The survey noted that the entire agriculture sector had a huge financing gap that needs to be bridged to make real change and reach the required scale.
It has, therefore, recommended a financing mechanism that is structured.
“This could be anything from longer repayment terms to end of season payments to flexible collateral requirements, to blended finance instruments,” it said.
Governments need to increase spending in the sector to motivate private sector businesses, funders and investors to also invest.
Governments could also allocate budgets to provide guarantees to commercial banks to allow farmers to borrow money at concessionary rates and less stringent requirements to allow them to invest in their farms - mechanise, irrigate, among others.
“Farmers and AgriSMEs need technical assistance support that goes beyond agronomic services. They need services designed to help improve their chances of securing finance. Firms which provide technical assistance services have an important role to play here in helping SMEs prepare their applications and educating them on the requirements,” it added.
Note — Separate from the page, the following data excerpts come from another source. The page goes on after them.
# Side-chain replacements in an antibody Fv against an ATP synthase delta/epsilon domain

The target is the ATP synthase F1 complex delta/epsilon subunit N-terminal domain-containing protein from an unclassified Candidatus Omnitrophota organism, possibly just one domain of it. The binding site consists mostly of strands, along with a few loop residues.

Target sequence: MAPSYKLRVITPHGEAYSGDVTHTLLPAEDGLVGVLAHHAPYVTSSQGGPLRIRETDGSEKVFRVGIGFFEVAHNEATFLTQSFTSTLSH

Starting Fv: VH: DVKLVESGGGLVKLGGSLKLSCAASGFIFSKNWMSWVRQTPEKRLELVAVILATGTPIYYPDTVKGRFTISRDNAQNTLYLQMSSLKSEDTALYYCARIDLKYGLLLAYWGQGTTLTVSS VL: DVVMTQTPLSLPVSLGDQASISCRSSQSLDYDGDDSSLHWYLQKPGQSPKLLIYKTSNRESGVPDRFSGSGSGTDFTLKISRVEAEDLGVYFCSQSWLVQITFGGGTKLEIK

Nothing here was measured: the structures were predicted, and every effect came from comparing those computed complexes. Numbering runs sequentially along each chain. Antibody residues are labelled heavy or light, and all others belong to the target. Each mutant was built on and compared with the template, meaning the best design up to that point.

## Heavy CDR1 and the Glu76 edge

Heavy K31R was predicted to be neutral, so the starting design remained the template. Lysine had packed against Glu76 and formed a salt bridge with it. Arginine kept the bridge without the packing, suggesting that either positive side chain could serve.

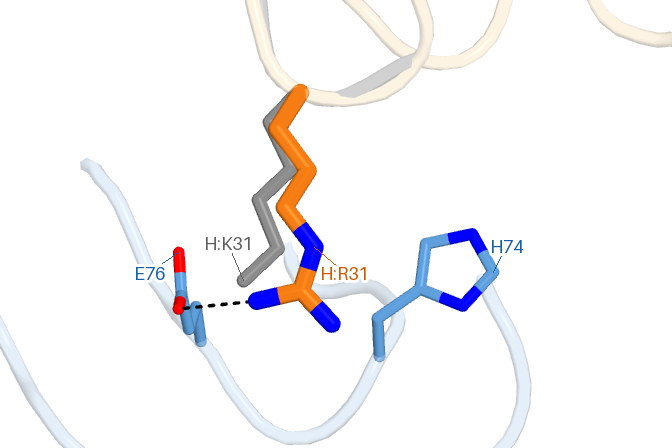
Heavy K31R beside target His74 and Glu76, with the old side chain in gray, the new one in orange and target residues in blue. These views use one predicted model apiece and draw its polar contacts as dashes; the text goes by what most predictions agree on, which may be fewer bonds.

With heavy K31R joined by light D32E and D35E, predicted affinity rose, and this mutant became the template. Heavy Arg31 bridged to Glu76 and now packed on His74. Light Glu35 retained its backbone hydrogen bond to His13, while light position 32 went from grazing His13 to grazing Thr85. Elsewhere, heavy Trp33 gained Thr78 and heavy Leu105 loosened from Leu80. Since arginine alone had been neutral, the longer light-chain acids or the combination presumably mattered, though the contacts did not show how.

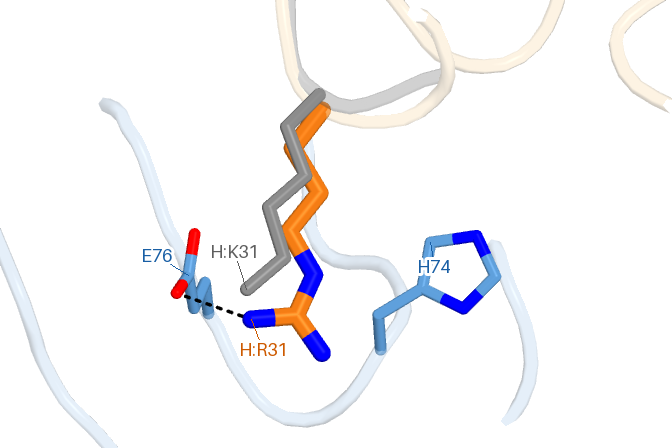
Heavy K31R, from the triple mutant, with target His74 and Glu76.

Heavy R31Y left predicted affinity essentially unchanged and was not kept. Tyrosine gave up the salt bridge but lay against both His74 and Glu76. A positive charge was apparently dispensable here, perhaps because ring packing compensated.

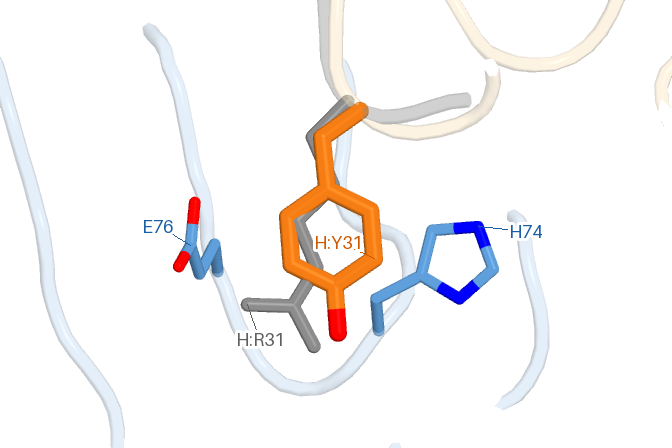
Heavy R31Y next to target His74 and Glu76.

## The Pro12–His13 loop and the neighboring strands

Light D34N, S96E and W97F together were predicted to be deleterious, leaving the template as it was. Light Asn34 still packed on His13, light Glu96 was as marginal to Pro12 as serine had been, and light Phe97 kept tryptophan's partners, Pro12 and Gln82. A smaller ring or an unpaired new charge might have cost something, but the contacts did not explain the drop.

- Agribusiness is the business sector encompassing farming and farming-related commercial activities. The business involves all the steps required to send an agricultural good to the market: production, processing and distribution.
- It is well documented in economic history that agricultural growth was the starting point of the economic transformation of many developed countries.
- Massive resources, therefore, need to be poured smartly into the sector to achieve industrialisation and economic prosperity goals as a continent.